Граф встретил полковника строгим замечанием:
– Вы одеты не по форме!
– Позвольте усомниться, ваше сиятельство… – возразил Ермолов, уже готовый на дерзкий ответ.
Он непримиримо и твердо поглядел прямо в лицо временщика и осекся: Аракчеев смеялся. От непривычно добродушного смеха тряслось все его крупное пористое лицо с красным носом, прыгал шейный Аннинский крест. Продолжая смеяться, Аракчеев приблизился к Ермолову и погладил рукав его мундира:
– У вас нет нашивок, пожалованных вашей конно-артиллерийской роте его величеством!
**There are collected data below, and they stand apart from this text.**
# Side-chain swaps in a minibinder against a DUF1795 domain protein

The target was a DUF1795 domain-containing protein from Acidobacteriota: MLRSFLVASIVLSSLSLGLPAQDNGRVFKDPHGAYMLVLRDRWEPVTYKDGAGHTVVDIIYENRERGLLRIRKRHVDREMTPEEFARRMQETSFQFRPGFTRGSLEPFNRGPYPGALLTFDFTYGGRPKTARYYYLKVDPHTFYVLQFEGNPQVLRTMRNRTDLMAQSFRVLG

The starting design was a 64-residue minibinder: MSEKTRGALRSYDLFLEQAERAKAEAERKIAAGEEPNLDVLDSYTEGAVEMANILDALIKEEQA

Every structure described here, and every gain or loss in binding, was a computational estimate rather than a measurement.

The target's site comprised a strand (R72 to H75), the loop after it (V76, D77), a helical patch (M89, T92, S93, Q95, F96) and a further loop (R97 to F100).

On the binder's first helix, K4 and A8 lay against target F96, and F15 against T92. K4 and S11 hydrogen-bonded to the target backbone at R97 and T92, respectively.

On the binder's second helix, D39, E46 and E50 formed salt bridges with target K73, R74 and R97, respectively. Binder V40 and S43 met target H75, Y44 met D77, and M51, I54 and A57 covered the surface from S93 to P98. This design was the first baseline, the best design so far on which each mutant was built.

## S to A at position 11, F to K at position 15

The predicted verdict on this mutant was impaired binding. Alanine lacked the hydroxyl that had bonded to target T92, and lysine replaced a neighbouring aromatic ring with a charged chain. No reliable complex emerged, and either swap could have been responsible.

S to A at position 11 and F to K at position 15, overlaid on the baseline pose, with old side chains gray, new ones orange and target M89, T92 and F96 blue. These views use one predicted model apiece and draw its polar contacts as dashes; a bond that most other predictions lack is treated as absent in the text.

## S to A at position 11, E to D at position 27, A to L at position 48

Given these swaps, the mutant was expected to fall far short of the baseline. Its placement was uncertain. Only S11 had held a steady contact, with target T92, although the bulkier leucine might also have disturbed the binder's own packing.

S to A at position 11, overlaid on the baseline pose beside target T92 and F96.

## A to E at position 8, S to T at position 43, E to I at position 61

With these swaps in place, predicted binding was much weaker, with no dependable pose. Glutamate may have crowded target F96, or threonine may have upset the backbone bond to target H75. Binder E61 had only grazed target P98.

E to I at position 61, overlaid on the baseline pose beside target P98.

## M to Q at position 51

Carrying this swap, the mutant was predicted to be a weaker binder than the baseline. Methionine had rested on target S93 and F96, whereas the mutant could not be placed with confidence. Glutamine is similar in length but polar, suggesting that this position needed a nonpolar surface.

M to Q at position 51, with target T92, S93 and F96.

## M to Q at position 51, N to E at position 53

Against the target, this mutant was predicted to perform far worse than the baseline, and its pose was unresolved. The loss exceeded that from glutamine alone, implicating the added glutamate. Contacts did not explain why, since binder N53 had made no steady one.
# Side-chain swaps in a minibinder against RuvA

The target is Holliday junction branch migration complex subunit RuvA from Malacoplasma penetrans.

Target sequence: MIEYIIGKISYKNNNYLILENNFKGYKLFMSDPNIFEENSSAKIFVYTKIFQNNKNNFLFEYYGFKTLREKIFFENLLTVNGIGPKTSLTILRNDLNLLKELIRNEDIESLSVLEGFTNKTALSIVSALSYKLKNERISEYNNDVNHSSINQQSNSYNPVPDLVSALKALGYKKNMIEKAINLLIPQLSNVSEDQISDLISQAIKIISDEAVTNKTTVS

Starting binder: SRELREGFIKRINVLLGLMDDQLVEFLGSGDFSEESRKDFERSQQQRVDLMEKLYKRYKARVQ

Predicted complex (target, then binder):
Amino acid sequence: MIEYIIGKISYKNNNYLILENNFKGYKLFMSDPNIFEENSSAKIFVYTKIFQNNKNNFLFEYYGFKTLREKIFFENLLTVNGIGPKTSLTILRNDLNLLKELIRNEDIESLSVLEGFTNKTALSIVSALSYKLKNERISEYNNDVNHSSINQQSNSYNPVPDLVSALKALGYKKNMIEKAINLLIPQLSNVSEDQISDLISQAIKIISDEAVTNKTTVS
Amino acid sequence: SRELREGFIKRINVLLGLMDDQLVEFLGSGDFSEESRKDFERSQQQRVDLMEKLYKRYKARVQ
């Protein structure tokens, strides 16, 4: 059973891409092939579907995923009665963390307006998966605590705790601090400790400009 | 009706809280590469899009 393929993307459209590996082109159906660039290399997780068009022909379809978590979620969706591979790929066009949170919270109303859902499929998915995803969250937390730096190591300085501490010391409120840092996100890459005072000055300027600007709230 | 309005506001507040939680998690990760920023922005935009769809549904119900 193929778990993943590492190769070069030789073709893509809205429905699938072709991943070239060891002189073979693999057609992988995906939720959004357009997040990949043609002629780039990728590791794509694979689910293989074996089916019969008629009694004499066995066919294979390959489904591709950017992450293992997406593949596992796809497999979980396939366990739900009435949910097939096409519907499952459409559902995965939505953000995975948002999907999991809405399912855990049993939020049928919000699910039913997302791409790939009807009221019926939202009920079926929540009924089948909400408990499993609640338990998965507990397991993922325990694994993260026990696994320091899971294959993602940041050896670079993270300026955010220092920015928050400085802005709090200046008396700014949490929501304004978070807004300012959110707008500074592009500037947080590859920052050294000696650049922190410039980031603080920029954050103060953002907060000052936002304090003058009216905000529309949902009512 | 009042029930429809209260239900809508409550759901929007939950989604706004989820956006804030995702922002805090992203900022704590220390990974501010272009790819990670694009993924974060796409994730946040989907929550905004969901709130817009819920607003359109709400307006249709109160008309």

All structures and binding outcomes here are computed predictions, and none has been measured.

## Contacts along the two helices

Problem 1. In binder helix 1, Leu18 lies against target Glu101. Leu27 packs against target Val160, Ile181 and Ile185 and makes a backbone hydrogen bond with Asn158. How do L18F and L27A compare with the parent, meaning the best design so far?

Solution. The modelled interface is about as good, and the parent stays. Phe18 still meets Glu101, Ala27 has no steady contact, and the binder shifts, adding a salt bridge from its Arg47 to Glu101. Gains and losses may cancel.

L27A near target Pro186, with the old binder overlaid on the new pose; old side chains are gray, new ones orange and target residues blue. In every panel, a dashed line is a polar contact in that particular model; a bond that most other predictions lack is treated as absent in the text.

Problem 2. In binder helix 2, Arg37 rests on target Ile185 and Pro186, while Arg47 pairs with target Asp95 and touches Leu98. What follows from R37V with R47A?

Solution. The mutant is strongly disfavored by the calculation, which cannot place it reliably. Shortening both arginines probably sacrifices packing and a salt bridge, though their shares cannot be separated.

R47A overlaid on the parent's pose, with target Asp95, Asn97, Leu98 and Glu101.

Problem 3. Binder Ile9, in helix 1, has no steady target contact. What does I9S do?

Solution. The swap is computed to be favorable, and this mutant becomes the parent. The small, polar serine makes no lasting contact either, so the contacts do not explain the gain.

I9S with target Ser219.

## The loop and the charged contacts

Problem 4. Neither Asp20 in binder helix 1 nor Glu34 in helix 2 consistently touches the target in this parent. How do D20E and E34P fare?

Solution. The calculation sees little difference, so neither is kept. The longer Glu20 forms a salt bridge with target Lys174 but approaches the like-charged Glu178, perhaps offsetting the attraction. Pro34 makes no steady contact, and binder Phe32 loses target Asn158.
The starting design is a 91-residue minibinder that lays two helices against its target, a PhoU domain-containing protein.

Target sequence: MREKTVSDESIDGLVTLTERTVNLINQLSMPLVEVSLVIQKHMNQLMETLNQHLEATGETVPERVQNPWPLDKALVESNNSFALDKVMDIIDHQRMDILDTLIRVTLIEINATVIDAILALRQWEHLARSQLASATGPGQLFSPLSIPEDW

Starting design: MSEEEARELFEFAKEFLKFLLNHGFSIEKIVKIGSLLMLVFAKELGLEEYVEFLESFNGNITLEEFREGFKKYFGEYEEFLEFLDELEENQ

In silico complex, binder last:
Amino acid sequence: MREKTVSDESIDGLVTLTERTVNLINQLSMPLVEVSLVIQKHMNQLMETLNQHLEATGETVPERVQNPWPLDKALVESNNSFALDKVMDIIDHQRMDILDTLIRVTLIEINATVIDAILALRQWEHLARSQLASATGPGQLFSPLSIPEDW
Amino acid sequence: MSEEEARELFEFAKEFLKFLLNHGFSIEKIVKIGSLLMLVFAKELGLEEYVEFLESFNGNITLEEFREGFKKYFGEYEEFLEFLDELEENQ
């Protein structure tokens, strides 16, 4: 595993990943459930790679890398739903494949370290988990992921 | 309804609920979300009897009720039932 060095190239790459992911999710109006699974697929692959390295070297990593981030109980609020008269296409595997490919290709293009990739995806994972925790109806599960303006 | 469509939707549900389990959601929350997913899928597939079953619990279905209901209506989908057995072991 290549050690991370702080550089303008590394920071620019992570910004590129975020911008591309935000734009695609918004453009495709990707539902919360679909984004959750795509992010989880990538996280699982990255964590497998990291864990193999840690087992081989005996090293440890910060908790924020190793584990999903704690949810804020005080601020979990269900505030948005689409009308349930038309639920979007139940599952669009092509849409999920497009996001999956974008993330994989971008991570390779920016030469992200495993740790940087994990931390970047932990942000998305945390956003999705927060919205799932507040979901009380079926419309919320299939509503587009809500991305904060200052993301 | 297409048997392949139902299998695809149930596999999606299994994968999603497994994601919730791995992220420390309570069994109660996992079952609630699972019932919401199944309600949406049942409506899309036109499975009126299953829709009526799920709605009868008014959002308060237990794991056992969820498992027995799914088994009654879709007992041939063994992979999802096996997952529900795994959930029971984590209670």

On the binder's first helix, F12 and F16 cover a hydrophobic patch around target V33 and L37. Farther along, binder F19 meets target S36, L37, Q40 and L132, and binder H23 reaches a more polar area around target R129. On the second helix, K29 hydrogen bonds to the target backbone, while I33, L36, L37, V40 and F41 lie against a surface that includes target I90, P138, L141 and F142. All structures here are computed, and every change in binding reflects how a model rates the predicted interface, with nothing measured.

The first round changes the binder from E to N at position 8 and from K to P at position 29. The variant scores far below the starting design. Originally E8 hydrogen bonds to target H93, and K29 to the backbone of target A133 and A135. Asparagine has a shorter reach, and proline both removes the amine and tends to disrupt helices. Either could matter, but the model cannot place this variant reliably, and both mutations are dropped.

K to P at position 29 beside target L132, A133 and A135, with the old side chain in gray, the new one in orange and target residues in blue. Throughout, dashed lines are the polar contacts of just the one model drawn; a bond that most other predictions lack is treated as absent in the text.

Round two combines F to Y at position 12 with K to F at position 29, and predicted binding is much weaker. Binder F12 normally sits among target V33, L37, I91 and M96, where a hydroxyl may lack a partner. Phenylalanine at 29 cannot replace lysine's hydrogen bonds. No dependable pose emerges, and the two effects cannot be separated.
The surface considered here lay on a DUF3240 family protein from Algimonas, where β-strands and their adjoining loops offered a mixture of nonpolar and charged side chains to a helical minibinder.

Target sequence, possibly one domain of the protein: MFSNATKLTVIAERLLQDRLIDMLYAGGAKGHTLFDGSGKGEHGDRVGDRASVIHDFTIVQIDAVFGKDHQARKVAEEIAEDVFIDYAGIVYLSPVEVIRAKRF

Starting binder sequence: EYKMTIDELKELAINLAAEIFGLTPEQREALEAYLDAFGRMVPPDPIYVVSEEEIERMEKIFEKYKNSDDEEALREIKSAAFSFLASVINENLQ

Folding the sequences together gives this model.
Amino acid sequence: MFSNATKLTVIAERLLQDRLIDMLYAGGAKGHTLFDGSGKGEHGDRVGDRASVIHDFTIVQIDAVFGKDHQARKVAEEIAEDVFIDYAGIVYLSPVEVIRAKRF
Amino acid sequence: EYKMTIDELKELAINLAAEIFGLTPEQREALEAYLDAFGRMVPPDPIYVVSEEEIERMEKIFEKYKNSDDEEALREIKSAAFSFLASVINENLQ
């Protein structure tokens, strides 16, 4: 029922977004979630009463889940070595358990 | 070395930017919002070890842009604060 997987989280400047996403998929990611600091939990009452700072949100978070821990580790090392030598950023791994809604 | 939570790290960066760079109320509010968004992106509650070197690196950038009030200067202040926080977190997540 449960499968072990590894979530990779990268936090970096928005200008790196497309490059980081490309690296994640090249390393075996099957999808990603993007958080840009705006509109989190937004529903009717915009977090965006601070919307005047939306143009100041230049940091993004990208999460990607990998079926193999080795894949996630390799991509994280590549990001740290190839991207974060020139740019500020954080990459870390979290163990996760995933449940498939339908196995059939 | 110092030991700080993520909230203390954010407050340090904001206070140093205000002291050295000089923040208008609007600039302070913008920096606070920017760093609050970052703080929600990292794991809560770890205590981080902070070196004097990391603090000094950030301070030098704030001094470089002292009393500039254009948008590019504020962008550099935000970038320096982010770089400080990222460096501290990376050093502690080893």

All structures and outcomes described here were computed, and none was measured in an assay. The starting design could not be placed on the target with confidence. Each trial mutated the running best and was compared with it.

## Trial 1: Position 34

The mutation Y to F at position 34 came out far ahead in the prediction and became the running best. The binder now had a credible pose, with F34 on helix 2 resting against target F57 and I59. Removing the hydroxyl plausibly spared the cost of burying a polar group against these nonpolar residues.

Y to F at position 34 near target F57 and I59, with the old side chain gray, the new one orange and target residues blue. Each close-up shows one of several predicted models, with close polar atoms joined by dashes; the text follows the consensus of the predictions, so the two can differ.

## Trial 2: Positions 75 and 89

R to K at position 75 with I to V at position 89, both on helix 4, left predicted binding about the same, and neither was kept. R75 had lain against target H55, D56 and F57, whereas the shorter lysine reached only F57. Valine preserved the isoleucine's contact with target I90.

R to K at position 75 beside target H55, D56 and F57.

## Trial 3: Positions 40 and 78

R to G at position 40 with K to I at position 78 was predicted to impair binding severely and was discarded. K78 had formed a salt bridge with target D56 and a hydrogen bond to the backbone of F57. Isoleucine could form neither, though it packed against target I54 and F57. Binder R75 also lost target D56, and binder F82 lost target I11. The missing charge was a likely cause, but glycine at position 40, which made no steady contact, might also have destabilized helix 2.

Решив, что Ермолов приобрел в армии такую славу и известность, что чинить ему препятствия уже небезопасно, Аракчеев сменил гнев на милость, расхвалил его Александру Павловичу, а затем и сам представил императору. Впрочем, Александр I давно уже обратил внимание на талантливого артиллерийского офицера, о котором с великой похвалой отозвался после Аустерлица генерал-лейтенант Уваров, а после похода 1806-1807 годов – сам король прусский. Император ответил тогда Фридриху Вильгельму: «Я уже знаю его…» Нашивки на мундир конно-артиллерийской роте Ермолова были знаком особого отличия, равно как и деньги для награждения нижних чинов, отмеченных за храбрость, – первый пример подобной награды в русской армии.
Находясь на отдыхе у родителей, в Орле, Ермолов получил известие о долгожданном производстве в генерал-майоры и назначении инспектором конно-артиллерийских рот с прибавлением к жалованью двух тысяч рублей.
В этом новом звании отправился он в 1809 году для осмотра конной артиллерии в Молдавской армии под начальством Прозоровского.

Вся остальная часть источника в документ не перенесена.